霍昭洵顿了顿,低声道:“三哥,你……你要节哀啊。”
“嗯。”
宴知淮明白他指的是什么,沉默了几秒,轻声道:“谢谢你,小五。”
要不是有霍昭洵帮忙,他现在恐怕早就已经手忙脚乱了。
“谢什么谢,咱俩这么多年的兄弟,三哥你说这种话,就显得见外了!”
这时,手术室的门打开了。
宴知淮霍地站起来,一边往前走一边对霍昭洵道:“缇缇出来了,小五,回头我再给你打电话。”
“好的好的,三哥你先忙!”
挂了电话以后,宴知淮大步来到推车前,垂眸看了一眼仍在沉睡中的方缇,颤声问:“怎么样了?”

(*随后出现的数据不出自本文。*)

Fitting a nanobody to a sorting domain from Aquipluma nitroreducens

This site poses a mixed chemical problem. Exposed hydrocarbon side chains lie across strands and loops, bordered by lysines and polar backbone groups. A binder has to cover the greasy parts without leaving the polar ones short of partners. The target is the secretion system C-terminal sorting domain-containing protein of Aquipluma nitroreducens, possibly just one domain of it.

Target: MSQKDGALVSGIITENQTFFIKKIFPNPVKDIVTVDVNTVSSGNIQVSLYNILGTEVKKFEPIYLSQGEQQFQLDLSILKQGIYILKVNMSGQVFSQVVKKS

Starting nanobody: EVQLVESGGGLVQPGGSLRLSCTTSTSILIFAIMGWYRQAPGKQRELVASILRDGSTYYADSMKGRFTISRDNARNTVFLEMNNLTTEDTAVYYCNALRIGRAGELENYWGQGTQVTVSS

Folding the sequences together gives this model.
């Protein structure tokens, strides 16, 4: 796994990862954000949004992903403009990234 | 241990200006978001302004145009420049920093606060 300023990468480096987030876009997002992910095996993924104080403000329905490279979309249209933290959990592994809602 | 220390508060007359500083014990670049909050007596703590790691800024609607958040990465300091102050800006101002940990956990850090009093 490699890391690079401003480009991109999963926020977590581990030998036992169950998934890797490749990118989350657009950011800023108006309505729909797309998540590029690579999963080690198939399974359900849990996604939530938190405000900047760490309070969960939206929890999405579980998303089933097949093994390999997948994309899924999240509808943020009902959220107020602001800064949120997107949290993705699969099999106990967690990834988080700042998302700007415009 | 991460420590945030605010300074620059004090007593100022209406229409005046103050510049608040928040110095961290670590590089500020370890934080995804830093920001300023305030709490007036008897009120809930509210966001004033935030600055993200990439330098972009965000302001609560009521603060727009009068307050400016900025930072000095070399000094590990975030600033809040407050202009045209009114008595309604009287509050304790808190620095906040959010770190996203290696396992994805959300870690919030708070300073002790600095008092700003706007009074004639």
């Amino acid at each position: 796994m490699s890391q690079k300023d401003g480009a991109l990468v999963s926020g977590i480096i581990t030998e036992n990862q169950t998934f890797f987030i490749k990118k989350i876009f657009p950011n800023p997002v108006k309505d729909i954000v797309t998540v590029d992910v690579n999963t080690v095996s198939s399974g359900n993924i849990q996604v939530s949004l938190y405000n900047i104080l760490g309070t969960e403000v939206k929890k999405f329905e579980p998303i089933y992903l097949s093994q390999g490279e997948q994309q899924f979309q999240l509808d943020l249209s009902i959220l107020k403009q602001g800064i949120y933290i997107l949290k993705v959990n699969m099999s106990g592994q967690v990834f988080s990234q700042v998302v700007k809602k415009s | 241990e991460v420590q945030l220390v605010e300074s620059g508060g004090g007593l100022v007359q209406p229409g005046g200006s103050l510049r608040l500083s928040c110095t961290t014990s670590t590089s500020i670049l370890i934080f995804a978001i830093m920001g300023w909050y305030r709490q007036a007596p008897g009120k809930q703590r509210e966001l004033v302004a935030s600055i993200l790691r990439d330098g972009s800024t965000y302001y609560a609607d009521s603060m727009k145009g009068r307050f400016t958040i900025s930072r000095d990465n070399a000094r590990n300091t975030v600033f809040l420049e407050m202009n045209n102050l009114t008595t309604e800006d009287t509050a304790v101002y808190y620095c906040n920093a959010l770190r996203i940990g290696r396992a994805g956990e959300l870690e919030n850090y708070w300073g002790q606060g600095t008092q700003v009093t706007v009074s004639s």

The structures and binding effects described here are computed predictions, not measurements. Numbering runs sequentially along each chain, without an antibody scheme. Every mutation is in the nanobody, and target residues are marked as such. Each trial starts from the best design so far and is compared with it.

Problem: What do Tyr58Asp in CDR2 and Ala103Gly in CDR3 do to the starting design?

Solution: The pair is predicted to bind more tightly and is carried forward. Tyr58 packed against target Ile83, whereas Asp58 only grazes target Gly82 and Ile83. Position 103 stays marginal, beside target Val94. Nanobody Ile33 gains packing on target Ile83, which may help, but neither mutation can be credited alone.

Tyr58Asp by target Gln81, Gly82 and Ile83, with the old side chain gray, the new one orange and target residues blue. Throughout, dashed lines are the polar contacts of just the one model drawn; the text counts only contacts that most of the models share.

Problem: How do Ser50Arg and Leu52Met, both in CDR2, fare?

顾沉拉下口罩,笑道:“放心吧,手术很成功,三嫂没事了。”
宴知淮高悬着的心终于落了地,伸手过去,紧紧地握住了方缇放在被子上的小手。
……
方缇是在伤口的痛痒中醒过来的。
她睁开眼睛,看着头顶的输液吊瓶,还恍惚了一下。
几秒后,才想起来自己好像中了一枪,然后被推进手术室取子弹了。
她挣扎着起来时,余光瞥见了趴在床边的宴知淮,他这会儿趴着床睡着了,眼睫毛的下边挂着两片青黑。
可见她这一受伤,都把他给吓坏了。
她忍不住伸手过去,摸了摸他的脑袋。
谁知手指刚一触碰到他的头发,他就立刻醒了,猛地坐直起来,嘴里还喊着:“缇缇!”
见他一脸的冷汗,方缇放轻声音,问:“怎么,做噩梦了?”
宴知淮定睛看了看她,终于从梦魇中回到现实,长出了一口气,上去紧紧地抱住她,“你没事,真是太好了。”
“我当然不会有事的啦,你允诺我的婚礼都还没办呢!”
方缇拍了拍他的手臂,揶揄道。
宴知淮想起她的伤口,又急忙松开她,“我刚刚没有碰到你的伤口吧?”
“没有。”方缇觉得他都快成惊弓之鸟了,“我真的没事,你别大惊小怪的啦。”
见她看上去确实没什么事,宴知淮松了一口气,又问:“饿不饿?”
他们晚饭都没来得及吃,就发生了这些事。
这会儿已经凌晨两点多了,方缇摸了摸自己的肚子,肚子很是应景地“咕噜咕噜”地响了起来。
她有点不好意思,嗔视了他一眼,“你说呢?”
“我刚才已经让涟姐送餐过来了,我再打电话催催她。”
他拿起手机给涟姐打电话,这时,顾沉穿着大白褂就晃悠进来了。
“三嫂醒了?现在感觉怎么样?”
方缇勾了勾唇,“感觉挺好的。”
“那就好。”
顾沉笑着点了点头,突然道:“对了,外面有个人说要见你。”
方缇怔了怔,这个时间点?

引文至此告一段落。